Extracted data entries
============
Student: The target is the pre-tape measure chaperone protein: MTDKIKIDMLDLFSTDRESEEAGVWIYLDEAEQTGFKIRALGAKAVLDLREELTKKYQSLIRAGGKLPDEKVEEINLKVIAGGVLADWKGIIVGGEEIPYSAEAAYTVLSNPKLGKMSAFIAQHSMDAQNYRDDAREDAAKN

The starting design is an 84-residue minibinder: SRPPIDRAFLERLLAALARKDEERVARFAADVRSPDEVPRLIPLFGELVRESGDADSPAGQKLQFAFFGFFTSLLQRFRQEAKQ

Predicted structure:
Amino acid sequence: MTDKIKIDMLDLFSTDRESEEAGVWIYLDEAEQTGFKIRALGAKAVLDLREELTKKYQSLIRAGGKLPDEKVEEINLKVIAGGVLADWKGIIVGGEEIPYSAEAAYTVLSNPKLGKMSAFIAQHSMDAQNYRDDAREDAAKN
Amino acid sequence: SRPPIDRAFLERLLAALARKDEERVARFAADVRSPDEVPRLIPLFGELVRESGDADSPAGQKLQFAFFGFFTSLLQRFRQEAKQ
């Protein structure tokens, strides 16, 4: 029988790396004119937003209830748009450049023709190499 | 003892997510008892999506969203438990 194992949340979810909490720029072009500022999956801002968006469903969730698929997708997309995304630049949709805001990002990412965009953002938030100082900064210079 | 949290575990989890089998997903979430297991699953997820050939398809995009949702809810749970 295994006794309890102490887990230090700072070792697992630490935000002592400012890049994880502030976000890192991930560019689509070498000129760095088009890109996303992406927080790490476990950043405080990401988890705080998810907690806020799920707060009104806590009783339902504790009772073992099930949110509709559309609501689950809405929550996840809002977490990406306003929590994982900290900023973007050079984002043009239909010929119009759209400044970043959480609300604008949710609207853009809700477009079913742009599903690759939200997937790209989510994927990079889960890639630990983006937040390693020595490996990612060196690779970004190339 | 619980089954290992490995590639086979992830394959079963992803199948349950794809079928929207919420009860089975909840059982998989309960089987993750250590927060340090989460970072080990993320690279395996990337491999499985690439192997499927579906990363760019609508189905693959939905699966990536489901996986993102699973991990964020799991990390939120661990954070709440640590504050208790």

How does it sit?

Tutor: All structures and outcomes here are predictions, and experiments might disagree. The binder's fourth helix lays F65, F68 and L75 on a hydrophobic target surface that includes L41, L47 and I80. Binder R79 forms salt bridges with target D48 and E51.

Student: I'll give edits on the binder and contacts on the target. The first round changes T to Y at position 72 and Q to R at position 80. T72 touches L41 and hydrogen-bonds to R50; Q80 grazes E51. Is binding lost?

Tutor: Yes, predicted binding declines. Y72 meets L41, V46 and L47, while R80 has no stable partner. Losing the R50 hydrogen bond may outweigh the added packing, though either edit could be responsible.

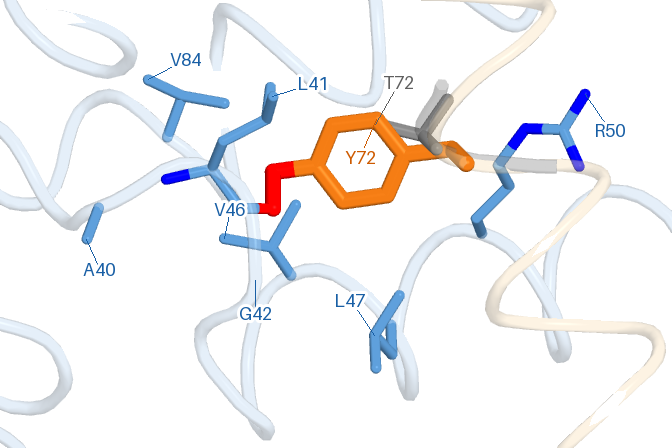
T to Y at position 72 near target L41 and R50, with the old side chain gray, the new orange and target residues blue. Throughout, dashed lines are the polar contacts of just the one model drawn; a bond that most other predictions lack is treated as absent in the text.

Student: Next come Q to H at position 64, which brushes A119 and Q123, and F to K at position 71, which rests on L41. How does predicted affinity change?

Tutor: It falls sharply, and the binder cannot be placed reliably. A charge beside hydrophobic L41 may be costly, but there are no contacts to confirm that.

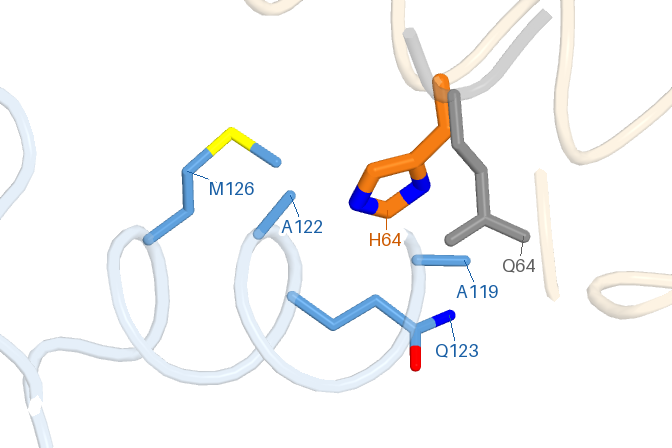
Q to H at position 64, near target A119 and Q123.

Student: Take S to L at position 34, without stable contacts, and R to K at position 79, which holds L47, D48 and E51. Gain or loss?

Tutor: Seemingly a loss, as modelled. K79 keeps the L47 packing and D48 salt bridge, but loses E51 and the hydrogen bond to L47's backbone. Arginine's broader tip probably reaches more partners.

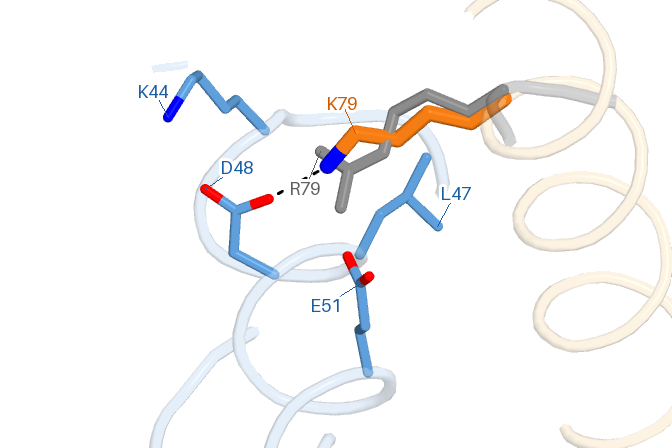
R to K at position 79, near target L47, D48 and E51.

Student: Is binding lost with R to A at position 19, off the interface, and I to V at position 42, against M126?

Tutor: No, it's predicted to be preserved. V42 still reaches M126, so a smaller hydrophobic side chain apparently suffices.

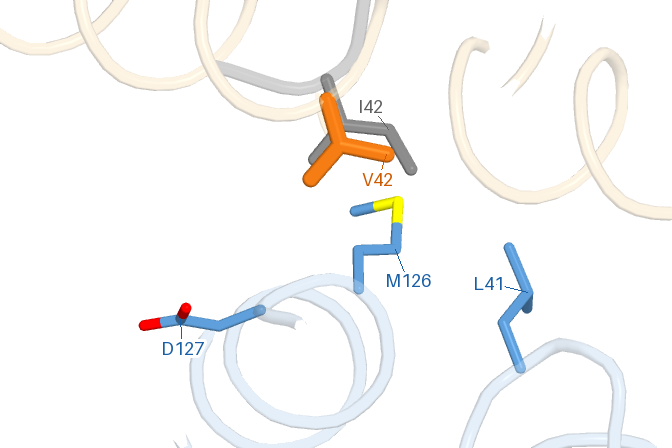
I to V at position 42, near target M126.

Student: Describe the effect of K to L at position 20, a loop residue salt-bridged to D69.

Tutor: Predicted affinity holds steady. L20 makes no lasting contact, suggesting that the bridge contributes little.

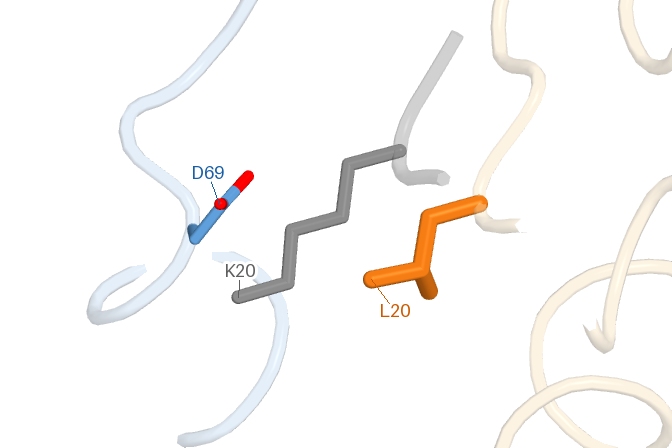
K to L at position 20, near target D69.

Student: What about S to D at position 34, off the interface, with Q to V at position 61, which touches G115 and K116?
============
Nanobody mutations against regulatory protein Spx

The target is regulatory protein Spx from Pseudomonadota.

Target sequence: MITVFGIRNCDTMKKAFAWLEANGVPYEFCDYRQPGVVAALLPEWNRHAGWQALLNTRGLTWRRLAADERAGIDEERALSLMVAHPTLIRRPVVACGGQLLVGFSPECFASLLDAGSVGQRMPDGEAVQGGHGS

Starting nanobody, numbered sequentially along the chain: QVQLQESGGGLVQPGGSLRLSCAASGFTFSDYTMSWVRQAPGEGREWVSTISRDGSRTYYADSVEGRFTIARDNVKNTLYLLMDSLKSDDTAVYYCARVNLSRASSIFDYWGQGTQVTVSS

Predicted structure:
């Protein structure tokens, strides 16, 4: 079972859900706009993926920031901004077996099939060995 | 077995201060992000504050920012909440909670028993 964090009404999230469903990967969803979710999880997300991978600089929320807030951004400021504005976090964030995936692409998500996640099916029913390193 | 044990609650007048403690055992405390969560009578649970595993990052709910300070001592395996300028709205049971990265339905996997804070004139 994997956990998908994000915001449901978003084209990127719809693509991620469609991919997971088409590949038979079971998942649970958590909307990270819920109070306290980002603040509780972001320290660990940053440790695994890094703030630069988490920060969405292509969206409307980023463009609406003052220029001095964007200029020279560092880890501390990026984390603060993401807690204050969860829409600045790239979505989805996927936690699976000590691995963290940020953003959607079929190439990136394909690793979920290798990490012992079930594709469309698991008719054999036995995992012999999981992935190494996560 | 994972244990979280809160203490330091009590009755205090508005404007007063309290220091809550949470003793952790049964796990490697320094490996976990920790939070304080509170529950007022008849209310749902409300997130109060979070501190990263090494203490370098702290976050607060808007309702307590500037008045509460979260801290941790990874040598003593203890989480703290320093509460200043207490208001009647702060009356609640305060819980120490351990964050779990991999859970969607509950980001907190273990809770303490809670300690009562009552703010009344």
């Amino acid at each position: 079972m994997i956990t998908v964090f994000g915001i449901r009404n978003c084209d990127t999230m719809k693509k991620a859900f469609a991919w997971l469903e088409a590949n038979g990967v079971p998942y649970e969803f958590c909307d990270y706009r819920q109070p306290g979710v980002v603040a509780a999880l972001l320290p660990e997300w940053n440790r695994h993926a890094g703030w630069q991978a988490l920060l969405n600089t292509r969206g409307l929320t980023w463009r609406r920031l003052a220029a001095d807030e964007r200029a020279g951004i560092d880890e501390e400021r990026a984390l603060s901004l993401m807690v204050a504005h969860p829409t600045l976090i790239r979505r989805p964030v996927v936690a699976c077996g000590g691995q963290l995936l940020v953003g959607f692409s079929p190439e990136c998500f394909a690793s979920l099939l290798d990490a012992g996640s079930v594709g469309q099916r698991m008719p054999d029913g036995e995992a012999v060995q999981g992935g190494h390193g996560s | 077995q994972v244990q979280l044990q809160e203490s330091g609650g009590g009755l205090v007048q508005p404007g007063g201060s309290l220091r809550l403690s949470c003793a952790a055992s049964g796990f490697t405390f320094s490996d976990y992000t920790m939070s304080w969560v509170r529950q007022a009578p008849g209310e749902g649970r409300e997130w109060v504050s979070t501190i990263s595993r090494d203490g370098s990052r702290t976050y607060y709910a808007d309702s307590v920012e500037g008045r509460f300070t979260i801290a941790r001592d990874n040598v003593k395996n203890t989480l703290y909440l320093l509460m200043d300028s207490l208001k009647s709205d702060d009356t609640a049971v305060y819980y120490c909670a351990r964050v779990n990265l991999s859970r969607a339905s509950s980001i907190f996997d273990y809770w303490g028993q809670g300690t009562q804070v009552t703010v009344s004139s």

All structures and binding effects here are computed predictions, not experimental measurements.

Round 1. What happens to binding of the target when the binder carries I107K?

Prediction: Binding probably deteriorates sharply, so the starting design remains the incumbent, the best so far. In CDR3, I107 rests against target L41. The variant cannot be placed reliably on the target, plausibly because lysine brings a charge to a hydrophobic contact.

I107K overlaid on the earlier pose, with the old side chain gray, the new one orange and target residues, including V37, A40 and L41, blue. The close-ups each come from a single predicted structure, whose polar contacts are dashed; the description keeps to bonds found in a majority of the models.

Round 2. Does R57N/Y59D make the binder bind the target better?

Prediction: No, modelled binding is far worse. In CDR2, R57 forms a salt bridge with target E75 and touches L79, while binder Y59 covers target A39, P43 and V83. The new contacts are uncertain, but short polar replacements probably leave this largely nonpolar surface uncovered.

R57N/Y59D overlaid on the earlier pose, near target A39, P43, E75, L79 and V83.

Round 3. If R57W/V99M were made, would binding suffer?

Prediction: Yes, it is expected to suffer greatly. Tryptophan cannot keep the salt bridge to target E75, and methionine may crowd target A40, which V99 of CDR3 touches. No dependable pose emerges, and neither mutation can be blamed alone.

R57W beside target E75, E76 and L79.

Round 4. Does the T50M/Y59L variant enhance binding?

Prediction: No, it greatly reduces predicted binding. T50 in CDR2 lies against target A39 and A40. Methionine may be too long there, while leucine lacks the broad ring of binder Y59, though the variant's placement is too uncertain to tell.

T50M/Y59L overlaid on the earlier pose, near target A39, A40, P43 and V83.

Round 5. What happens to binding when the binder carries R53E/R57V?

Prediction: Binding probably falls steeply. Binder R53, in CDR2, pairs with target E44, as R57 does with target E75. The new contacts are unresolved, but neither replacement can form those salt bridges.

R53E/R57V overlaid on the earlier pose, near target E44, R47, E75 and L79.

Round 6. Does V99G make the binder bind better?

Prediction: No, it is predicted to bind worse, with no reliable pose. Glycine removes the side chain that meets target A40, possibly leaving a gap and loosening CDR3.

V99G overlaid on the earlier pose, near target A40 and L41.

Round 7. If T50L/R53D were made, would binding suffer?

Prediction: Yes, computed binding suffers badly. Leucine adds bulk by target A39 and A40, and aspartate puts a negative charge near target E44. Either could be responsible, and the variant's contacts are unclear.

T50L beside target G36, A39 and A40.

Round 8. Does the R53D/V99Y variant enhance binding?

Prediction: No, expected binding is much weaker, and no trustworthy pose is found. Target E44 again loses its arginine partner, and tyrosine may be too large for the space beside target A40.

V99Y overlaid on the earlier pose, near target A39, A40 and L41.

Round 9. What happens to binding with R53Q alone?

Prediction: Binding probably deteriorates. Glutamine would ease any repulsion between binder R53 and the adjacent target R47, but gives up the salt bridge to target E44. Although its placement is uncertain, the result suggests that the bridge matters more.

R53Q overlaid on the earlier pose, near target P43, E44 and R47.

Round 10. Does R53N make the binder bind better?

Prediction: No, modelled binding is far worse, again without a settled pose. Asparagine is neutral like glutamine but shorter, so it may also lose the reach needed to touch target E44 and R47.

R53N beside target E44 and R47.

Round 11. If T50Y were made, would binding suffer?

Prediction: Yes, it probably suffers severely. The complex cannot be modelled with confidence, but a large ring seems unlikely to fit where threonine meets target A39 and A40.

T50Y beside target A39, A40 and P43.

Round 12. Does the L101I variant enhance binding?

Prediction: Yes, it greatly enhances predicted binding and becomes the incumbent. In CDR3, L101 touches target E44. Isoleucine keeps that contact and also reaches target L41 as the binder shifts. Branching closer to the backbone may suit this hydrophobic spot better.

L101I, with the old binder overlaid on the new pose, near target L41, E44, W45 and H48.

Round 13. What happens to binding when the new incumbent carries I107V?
============
» Problem details: Please count how many lines of the records include "structures", giving the number and nothing else.

» Answer space: 2